大学是知识的殿堂,更是文化的沃土。自1902年陕西大学堂和京师大学堂仕学馆始,西北大学已经走过了120年的光辉历程,虽历程坎坷,但弦歌不辍、底蕴深厚,是一代代西大人的奋斗之地、向往之地和怀念之地,留下了许多可歌可颂的故事。将其中的大事、故事、趣事记述下来,对建设富有特色的大学文化,增强师生文化自信,在学校百廿历史的熏陶中治学求知,意义重大。20世纪90年代,学校原党委书记董丁诚以千里青为笔名,在《西北大学报》开设《紫藤园夜话》专栏,以随笔形式,撷英式记叙西北大学建设发展中的人和事,受到了师生和广大校友的喜爱和好评。1997年和2002年,应广大读者呼吁,出版社将发表在校报上的文章进行整理,分别出版了《紫藤园夜话》第一辑和第二辑。后来校报又开设《朝花夕拾》专栏,继续邀约董书记撰稿,其间曾有中断,在校报编辑和读者的强烈请求下,作者又克服困难坚持写作,是校报20多年来的经典栏目,也是西大人习惯性等待阅读的经典文章。作者在西北大学学习工作生活66年,从学生到老师、从教授到学校领导,时间跨度长、经历事情多、掌握史料丰富,加上高深的语言文字能力和对学校的深厚感情,每一篇文章都深深打动着西大师生,触动着读者的心灵。这其中的人和事,大部分是他亲身经历的,也有少部分是他搜集整理的,篇篇闪现着传承西大精神、深埋荣校种子的印记,处处展示着大师的爱国之心、学生的英姿勃发,既是学校发展的生动写照,也体现着作者对学校的热爱、对西大人的热爱。学校双甲子校庆深深牵动着所有西大人和关心西大的人的心。藉此之际,出版社将《朝花夕拾》专栏的文章进行了整理,出版《紫藤园夜话》第三辑,并再版第一辑和第二辑。这既是百年老校深厚文化积淀的体现,也是以文化人、以文育人的生动读物。希望给大家带来追忆与启迪的同时,能够进一步厚植文化底蕴、彰显文化特色、凝聚文化伟力,增添认同感、激发责任感,鼓舞全体西大人在西大精神的鼓舞和厚重文化的滋养下不负厚望、砥砺前行,努力书写西北大学的美好新篇章。
李大钊和几位西大学人
西大校史人物中,有多位在早期曾和革命先驱李大钊过从甚密,交情匪浅。
头一位是罗章龙。他和李大钊是志同道合的革命同志,同为中国最早的马克思主义者。张国焘在回忆录中称,毛泽东是受罗章龙的影响而接受马克思主义的。早在中国共产党成立前,李大钊就发起组织了马克思学说研究会和北京共产主义小组,罗章龙是核心成员。共产党成立后,罗章龙担任北京大学党支部书记。他们都是20世纪20年代初开辟革命新天地的先锋人物。李大钊牺牲得早,罗章龙因反对王明被开除出党,转入教育界,在西大任教将近10年。

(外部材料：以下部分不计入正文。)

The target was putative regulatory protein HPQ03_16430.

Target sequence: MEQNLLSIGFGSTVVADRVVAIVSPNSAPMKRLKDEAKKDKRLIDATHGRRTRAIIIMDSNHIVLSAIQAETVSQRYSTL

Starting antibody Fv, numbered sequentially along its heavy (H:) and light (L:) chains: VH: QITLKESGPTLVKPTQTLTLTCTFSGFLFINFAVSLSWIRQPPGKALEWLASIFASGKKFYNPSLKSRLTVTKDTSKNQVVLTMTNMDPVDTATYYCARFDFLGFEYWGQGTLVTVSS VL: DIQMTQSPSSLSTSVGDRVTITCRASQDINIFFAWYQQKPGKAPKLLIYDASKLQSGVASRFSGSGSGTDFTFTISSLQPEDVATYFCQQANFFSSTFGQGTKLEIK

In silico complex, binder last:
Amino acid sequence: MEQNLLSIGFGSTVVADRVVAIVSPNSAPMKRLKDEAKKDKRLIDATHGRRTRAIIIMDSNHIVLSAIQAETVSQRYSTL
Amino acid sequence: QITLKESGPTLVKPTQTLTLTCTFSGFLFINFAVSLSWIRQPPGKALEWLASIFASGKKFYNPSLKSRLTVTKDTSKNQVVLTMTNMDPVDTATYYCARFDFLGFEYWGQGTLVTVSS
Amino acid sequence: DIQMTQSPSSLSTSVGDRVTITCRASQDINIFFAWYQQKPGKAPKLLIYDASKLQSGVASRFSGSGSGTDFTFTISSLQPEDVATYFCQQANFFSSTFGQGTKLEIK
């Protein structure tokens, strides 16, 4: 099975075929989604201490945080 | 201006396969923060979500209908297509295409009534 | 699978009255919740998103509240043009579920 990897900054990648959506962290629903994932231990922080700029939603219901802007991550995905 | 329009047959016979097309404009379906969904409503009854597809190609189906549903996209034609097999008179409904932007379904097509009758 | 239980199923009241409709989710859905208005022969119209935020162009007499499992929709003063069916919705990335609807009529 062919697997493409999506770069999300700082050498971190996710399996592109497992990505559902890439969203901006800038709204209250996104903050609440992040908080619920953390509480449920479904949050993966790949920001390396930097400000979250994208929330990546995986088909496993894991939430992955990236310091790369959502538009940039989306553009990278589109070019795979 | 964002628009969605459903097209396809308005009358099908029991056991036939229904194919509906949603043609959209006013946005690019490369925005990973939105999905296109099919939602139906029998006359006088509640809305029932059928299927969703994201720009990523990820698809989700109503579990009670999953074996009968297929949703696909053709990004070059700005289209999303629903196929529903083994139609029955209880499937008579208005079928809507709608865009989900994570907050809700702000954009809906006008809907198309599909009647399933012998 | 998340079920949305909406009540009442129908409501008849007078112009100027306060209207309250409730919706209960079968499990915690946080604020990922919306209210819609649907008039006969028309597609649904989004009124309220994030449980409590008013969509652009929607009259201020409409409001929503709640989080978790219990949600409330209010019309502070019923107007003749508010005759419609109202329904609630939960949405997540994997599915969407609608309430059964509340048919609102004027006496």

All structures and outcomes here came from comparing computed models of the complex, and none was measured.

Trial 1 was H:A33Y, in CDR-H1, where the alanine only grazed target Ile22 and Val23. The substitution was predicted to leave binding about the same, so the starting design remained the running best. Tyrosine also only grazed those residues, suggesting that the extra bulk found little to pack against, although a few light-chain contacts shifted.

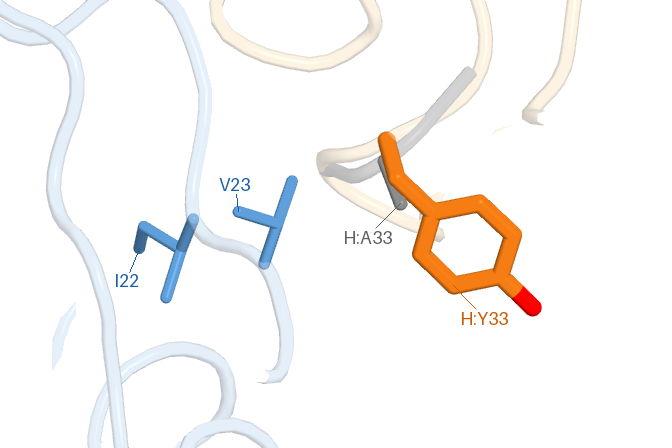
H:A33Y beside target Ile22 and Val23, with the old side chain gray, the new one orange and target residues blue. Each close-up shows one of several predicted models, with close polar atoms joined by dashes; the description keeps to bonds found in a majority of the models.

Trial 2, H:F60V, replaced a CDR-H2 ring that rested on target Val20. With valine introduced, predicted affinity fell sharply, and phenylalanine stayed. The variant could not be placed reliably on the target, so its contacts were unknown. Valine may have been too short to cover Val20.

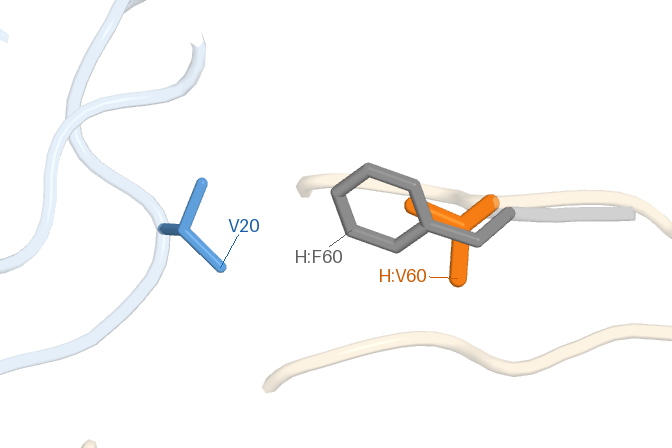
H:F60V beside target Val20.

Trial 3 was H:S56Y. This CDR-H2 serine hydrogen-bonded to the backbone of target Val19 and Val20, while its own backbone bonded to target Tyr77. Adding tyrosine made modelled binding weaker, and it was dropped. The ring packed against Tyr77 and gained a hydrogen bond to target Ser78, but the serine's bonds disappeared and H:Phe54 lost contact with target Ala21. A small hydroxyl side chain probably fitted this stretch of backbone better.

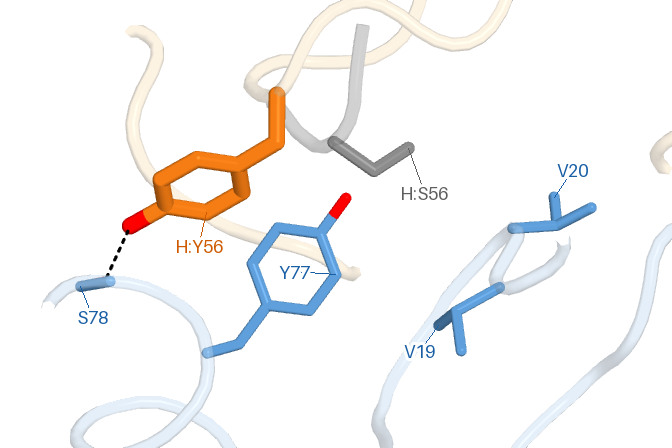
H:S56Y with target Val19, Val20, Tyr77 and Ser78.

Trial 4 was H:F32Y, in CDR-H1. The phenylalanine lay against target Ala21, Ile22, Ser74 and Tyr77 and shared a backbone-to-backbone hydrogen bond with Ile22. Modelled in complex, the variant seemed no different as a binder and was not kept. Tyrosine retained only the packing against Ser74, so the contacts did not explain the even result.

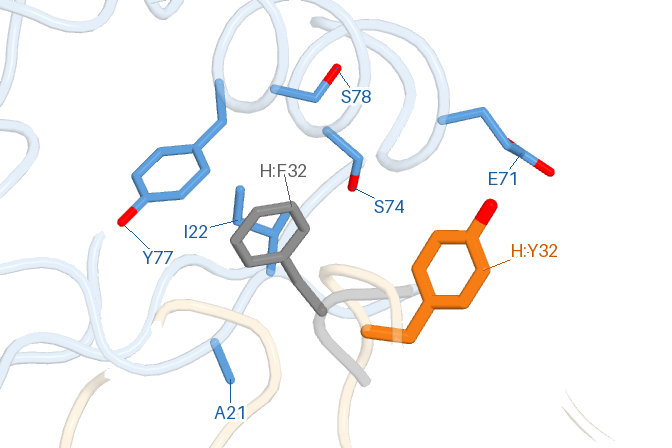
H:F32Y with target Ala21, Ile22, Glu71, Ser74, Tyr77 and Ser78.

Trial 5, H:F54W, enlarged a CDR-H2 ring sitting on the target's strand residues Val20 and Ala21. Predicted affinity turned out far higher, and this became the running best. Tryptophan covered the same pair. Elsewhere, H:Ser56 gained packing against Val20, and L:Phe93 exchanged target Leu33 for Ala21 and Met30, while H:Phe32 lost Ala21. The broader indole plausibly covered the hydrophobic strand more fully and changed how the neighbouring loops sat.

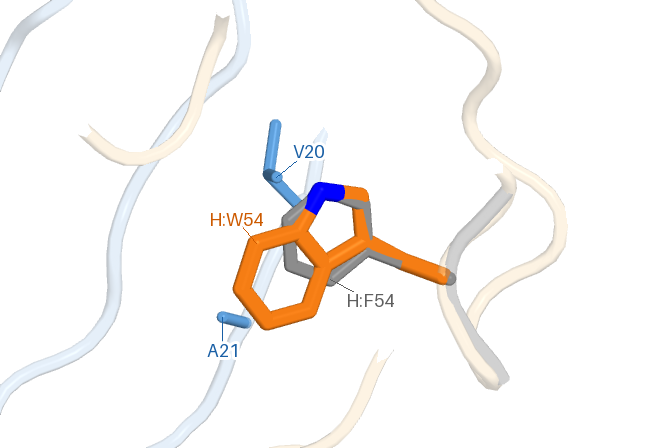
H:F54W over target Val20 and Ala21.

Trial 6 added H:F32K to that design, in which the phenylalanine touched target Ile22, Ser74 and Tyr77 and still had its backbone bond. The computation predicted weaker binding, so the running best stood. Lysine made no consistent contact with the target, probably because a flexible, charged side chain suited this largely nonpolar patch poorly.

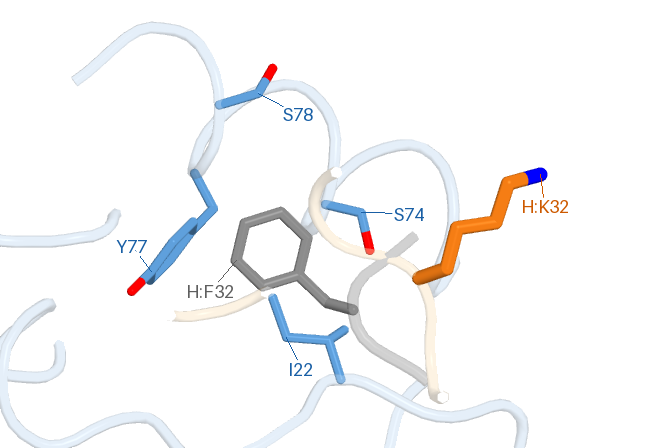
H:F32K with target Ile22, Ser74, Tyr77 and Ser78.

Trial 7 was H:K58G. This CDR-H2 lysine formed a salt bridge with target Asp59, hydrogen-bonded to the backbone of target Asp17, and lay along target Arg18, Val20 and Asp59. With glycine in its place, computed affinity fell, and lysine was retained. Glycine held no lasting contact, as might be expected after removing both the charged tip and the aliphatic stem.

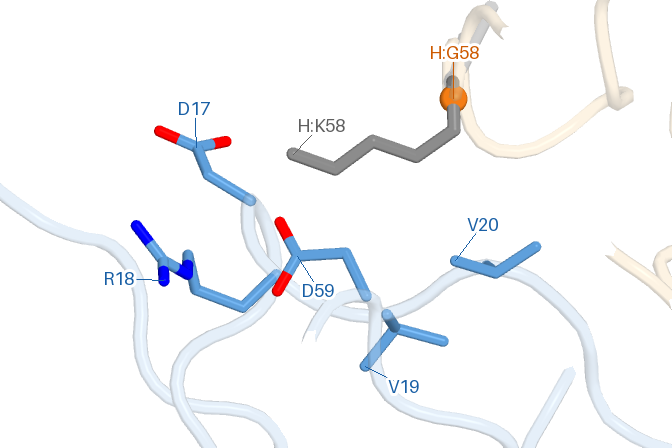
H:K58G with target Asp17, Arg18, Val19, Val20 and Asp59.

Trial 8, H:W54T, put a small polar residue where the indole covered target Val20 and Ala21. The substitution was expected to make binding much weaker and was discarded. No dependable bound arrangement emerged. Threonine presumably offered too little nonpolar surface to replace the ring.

后来做过西大校长的杨钟健,早年在北大地质系上学期间,曾追随李大钊参与革命活动。他组织旅京陕西学生联合会,主编《秦劫痛话》,创办《共进》半月刊,组建共进社。他亲身投入“五四”爱国运动,参加了痛打章贼、火烧曹宅的斗争,后来成为中国社会主义青年团员。在第一次国共合作时期,杨钟健经李大钊介绍加入了国民党。1923年北大毕业后,杨钟健选择赴德留学,此后走上治学道路。
还有一位卿汝楫,也是李大钊的追随者,差一点与李大钊一起被捕牺牲。1927年4月6日,张作霖违背国际惯例,派军警闯入苏联驻华使馆逮捕李大钊等多人,卿汝楫此前也和李大钊在一起,因他先已离去而幸免于难。李大钊遇害后,满腔悲愤的卿汝楫拟行刺张作霖未果。事过多年,卿汝楫来到西大,于1941年至1944年任历史系教授。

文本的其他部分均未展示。